▸ WHAT YOU ARE ASKED TO DO
Each line in the data must be reproduced as written, except for any picture.

▸ DATASET EXTRACT
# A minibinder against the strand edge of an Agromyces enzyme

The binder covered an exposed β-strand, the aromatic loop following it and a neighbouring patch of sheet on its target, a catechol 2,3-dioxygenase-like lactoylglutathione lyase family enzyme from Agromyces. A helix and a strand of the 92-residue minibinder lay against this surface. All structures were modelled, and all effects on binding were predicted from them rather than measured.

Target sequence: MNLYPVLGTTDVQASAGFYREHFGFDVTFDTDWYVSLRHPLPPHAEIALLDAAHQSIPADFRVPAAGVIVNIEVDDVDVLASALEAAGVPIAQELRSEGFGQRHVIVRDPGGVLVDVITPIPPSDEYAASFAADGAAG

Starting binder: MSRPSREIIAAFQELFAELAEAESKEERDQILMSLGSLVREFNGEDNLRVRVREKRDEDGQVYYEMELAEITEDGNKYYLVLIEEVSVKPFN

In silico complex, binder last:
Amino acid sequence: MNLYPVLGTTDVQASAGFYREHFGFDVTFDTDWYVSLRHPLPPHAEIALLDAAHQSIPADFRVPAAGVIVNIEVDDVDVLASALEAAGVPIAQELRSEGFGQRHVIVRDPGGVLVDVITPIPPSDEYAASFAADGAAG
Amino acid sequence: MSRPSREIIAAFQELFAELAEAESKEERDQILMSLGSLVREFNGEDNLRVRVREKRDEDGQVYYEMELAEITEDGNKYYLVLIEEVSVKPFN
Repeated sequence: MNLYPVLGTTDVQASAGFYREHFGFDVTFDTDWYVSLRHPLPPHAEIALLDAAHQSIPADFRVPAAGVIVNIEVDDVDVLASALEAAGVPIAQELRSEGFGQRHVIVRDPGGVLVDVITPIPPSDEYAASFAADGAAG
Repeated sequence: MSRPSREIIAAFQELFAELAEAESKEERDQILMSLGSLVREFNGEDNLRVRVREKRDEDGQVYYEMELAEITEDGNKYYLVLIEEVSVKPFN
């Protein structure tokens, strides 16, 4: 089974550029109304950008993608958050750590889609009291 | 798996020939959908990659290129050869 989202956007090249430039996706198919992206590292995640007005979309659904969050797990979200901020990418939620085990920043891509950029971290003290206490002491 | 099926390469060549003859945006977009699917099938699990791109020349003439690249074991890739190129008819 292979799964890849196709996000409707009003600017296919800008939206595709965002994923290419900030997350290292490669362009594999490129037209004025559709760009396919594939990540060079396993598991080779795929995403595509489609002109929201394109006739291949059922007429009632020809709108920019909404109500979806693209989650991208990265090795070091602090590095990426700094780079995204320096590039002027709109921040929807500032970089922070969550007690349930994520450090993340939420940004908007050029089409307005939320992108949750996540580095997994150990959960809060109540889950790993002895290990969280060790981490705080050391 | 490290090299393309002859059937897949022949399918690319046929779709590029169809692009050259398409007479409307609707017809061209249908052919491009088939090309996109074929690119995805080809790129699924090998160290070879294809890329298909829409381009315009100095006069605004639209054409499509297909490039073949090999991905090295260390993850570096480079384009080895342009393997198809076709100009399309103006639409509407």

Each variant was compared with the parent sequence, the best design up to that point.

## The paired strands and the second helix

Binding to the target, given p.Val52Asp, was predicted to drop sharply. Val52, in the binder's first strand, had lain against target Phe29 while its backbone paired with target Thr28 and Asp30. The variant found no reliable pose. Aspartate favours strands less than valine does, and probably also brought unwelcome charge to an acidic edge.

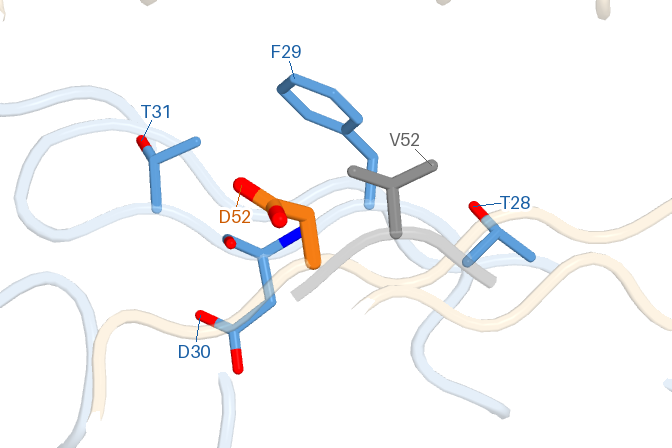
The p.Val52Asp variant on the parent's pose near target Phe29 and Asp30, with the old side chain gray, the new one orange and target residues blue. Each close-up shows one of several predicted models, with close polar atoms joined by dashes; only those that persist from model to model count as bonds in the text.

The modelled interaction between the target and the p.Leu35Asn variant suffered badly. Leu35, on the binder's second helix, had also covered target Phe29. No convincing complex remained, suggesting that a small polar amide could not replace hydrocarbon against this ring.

▸ EXERCISE OUTPUT
# A minibinder against the strand edge of an Agromyces enzyme

The binder covered an exposed β-strand, the aromatic loop following it and a neighbouring patch of sheet on its target, a catechol 2,3-dioxygenase-like lactoylglutathione lyase family enzyme from Agromyces. A helix and a strand of the 92-residue minibinder lay against this surface. All structures were modelled, and all effects on binding were predicted from them rather than measured.

Target sequence: MNLYPVLGTTDVQASAGFYREHFGFDVTFDTDWYVSLRHPLPPHAEIALLDAAHQSIPADFRVPAAGVIVNIEVDDVDVLASALEAAGVPIAQELRSEGFGQRHVIVRDPGGVLVDVITPIPPSDEYAASFAADGAAG

Starting binder: MSRPSREIIAAFQELFAELAEAESKEERDQILMSLGSLVREFNGEDNLRVRVREKRDEDGQVYYEMELAEITEDGNKYYLVLIEEVSVKPFN

In silico complex, binder last:
Amino acid sequence: MNLYPVLGTTDVQASAGFYREHFGFDVTFDTDWYVSLRHPLPPHAEIALLDAAHQSIPADFRVPAAGVIVNIEVDDVDVLASALEAAGVPIAQELRSEGFGQRHVIVRDPGGVLVDVITPIPPSDEYAASFAADGAAG
Amino acid sequence: MSRPSREIIAAFQELFAELAEAESKEERDQILMSLGSLVREFNGEDNLRVRVREKRDEDGQVYYEMELAEITEDGNKYYLVLIEEVSVKPFN
Repeated sequence: MNLYPVLGTTDVQASAGFYREHFGFDVTFDTDWYVSLRHPLPPHAEIALLDAAHQSIPADFRVPAAGVIVNIEVDDVDVLASALEAAGVPIAQELRSEGFGQRHVIVRDPGGVLVDVITPIPPSDEYAASFAADGAAG
Repeated sequence: MSRPSREIIAAFQELFAELAEAESKEERDQILMSLGSLVREFNGEDNLRVRVREKRDEDGQVYYEMELAEITEDGNKYYLVLIEEVSVKPFN
């Protein structure tokens, strides 16, 4: 089974550029109304950008993608958050750590889609009291 | 798996020939959908990659290129050869 989202956007090249430039996706198919992206590292995640007005979309659904969050797990979200901020990418939620085990920043891509950029971290003290206490002491 | 099926390469060549003859945006977009699917099938699990791109020349003439690249074991890739190129008819 292979799964890849196709996000409707009003600017296919800008939206595709965002994923290419900030997350290292490669362009594999490129037209004025559709760009396919594939990540060079396993598991080779795929995403595509489609002109929201394109006739291949059922007429009632020809709108920019909404109500979806693209989650991208990265090795070091602090590095990426700094780079995204320096590039002027709109921040929807500032970089922070969550007690349930994520450090993340939420940004908007050029089409307005939320992108949750996540580095997994150990959960809060109540889950790993002895290990969280060790981490705080050391 | 490290090299393309002859059937897949022949399918690319046929779709590029169809692009050259398409007479409307609707017809061209249908052919491009088939090309996109074929690119995805080809790129699924090998160290070879294809890329298909829409381009315009100095006069605004639209054409499509297909490039073949090999991905090295260390993850570096480079384009080895342009393997198809076709100009399309103006639409509407």

Each variant was compared with the parent sequence, the best design up to that point.

## The paired strands and the second helix

Binding to the target, given p.Val52Asp, was predicted to drop sharply. Val52, in the binder's first strand, had lain against target Phe29 while its backbone paired with target Thr28 and Asp30. The variant found no reliable pose. Aspartate favours strands less than valine does, and probably also brought unwelcome charge to an acidic edge.

The p.Val52Asp variant on the parent's pose near target Phe29 and Asp30, with the old side chain gray, the new one orange and target residues blue. Each close-up shows one of several predicted models, with close polar atoms joined by dashes; only those that persist from model to model count as bonds in the text.

The modelled interaction between the target and the p.Leu35Asn variant suffered badly. Leu35, on the binder's second helix, had also covered target Phe29. No convincing complex remained, suggesting that a small polar amide could not replace hydrocarbon against this ring.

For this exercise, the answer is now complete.